The rule is clear-cut: don’t take the elevator, take the stairs instead.
The recruitment is even clearer: if you take the stairs, you’ll be safe. If you avoid the elevator, you’ll live.
Two things would happen every time I follow the rule:
I wouldn't die in an elevator crash.
The belief that the elevator is dangerous, and that my safety depends on avoiding it would be reinforced each and every time.
In other words, every time I climb the stairs - and avoid the elevator - I would strengthen the belief that the elevator is inherently dangerous and that I need to keep taking the stairs if I want to survive, regardless of whether or not this is true.
It doesn’t matter how unlikely or unrealistic that fear is - in the hundreds of times I rode that elevator I don't remember a single problem (though I remember some of the building’s dogs triggering my allergies). What matters is that when we follow the rules and engage in avoidance behaviours the belief gets stronger, making the anxiety more and more persuasive, and more and more in control.
Here’s how the anxiety–avoidance cycle works:
Avoid → feel relief → reinforce the fear → avoid again
Avoidance is effective in the short term. That’s why it sticks. It gives us immediate relief and helps us get through the moment.
But it teaches us that we need to avoid the things we are afraid of in order to be okay. And this can come at a huge cost if those fears keep us from the things that are important to us.
At the end of the day, whether or not I feel comfortable in an elevator is trivial. What matters, however, is how that fear would have impacted my relationship. This is how avoidance behaviours can become especially insidious, damaging, and - in big and small ways - potentially life altering.
Going Through, Not Around
One of the most reliable ways to challenge these beliefs and loosen the grip of avoidance is simply to begin moving through the thing we’ve been avoiding, slowly and intentionally. Not all at once. But deliberately.
Let’s bring that metaphor back. If I had been terrified of that elevator, I wouldn’t have started by going up 27 floors - this wouldn’t have worked. I wouldn’t have been able to handle it, and my attempt to progress likely would have failed.
Instead, maybe I’d start by stepping inside and jumping out before the doors close.
Then maybe a week later I’d go up one floor.
Then two.
And on and on, floor by floor, until I could ride all 27 floors at once.
We can begin moving past unhelpful anxieties by going inch by inch, or floor by floor. When we step just outside our comfort zones, taking meaningful but achievable steps forward, we begin to challenge the belief that avoidance is the only thing keeping us safe.
The Value of Values
This will feel uncomfortable. But we don’t take these risks just for the sake of it. We do it because it matters.
We do it because it gets us closer to our values.
Values - the things we believe in, that are important to us, and want for our lives - give us a reason to tolerate discomfort, and motivation to move through fear and take risks.
As Susan David says, “discomfort is the price of admission to a meaningful life.” When something matters to us - and is in line with what we want and who we want to be - we’re more willing to take a step toward it, even if that step feels risky.

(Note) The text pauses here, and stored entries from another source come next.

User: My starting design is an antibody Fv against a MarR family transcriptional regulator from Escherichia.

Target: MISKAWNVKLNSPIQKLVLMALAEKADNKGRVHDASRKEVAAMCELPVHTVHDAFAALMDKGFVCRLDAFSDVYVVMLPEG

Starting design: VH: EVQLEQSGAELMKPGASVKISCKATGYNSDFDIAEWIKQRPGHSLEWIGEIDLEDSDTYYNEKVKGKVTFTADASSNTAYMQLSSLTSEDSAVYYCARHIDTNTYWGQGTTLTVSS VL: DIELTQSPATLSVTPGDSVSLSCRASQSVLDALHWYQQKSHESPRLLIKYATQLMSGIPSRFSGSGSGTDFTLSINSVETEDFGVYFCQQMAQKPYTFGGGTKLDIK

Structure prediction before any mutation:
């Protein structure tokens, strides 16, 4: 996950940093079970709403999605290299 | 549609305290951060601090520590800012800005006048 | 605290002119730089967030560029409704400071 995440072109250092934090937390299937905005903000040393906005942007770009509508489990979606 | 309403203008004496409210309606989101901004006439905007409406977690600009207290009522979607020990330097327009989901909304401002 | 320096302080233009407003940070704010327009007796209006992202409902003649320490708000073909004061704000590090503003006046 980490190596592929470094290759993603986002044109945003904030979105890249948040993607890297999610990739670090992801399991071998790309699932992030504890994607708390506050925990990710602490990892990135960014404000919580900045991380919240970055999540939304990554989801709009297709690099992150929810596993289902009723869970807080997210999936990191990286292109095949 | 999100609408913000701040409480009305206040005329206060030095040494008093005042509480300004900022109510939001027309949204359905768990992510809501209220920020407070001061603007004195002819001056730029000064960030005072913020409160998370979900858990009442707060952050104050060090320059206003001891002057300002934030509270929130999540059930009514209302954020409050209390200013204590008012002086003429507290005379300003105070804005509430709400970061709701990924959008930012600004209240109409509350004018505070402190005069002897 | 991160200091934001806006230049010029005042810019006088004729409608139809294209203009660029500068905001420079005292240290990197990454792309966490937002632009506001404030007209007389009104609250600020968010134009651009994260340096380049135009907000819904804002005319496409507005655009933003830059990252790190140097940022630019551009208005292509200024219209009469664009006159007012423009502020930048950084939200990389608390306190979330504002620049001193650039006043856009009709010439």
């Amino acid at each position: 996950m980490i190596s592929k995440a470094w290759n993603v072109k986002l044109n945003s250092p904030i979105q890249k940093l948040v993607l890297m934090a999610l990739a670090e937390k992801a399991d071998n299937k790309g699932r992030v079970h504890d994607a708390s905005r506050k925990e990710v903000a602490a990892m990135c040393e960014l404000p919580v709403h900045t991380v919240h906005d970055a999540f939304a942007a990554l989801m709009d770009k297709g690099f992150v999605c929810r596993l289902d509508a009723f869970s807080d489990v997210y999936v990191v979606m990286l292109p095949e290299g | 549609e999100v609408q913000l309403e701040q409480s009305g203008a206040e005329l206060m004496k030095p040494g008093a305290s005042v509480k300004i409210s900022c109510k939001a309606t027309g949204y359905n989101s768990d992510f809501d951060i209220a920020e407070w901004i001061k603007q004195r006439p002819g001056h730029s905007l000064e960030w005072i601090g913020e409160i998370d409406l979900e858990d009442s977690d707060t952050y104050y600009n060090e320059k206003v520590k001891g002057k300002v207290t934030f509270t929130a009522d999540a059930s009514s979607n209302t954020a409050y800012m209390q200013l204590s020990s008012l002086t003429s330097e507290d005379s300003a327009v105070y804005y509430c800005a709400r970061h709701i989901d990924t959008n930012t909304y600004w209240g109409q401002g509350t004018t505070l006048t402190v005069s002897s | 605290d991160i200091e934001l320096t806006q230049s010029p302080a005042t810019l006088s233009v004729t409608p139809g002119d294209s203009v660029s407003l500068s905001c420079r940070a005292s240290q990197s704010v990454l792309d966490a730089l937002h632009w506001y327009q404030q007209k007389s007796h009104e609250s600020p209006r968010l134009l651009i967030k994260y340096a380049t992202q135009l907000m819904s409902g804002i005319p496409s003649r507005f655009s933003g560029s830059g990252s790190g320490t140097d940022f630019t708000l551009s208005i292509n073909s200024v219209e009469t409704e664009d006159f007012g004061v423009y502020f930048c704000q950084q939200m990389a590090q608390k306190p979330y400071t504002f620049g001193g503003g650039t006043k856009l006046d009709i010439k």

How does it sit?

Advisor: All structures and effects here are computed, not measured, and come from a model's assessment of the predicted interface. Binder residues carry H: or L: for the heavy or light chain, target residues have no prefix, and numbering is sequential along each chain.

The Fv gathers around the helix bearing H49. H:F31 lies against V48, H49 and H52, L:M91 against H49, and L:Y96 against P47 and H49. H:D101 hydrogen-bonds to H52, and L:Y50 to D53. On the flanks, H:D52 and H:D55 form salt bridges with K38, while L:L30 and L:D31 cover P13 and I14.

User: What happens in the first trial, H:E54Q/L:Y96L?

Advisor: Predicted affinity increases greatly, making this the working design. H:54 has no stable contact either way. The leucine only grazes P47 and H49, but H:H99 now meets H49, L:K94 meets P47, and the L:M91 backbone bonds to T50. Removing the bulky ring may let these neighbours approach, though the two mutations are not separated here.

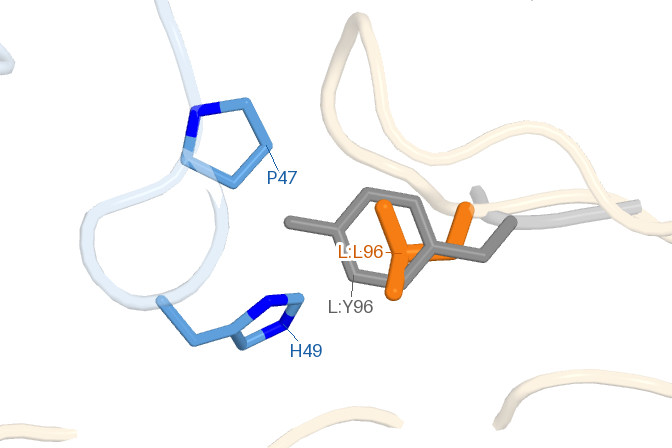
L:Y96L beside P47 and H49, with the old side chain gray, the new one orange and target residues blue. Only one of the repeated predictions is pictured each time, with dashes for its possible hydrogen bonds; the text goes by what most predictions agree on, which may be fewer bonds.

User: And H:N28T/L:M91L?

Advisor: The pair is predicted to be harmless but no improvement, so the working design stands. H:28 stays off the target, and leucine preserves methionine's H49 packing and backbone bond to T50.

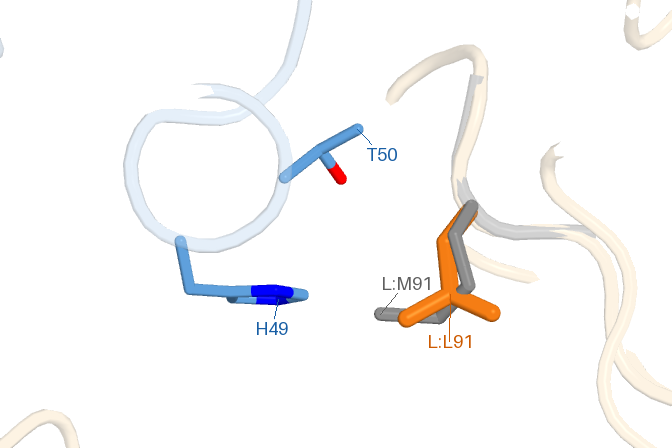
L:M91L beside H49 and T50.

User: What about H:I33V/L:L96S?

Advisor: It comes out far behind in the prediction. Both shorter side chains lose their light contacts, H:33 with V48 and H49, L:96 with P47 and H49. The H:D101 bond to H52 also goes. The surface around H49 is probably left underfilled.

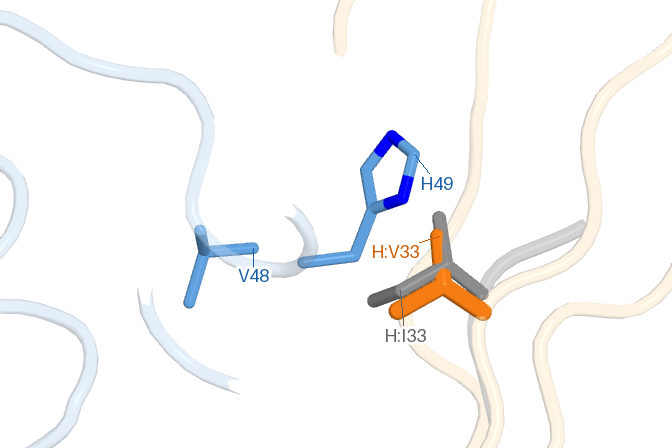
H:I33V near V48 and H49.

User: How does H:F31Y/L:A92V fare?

Because at the end of the day, it’s about more than just an elevator. It’s about moving past the obstacles between us and what is important to us. Identifying which values are on the other side of the fear goes a long way in helping us take meaningful risks.
Avoidance promises safety, but it often delivers limitations, and keeps us from the things that are important to us. Facing fear doesn’t guarantee comfort, but it opens up possibilities - a relationship. A career move. A conversation that changes something. A life that gets a little more meaningful.
Breaking free from avoidance behaviours doesn’t happen all at once. But by understanding how the anxiety–avoidance cycle works, and taking small, values-driven steps forward, it is possible to build a life that feels bigger, not smaller.
All because, at some point, you decided to step into the elevator.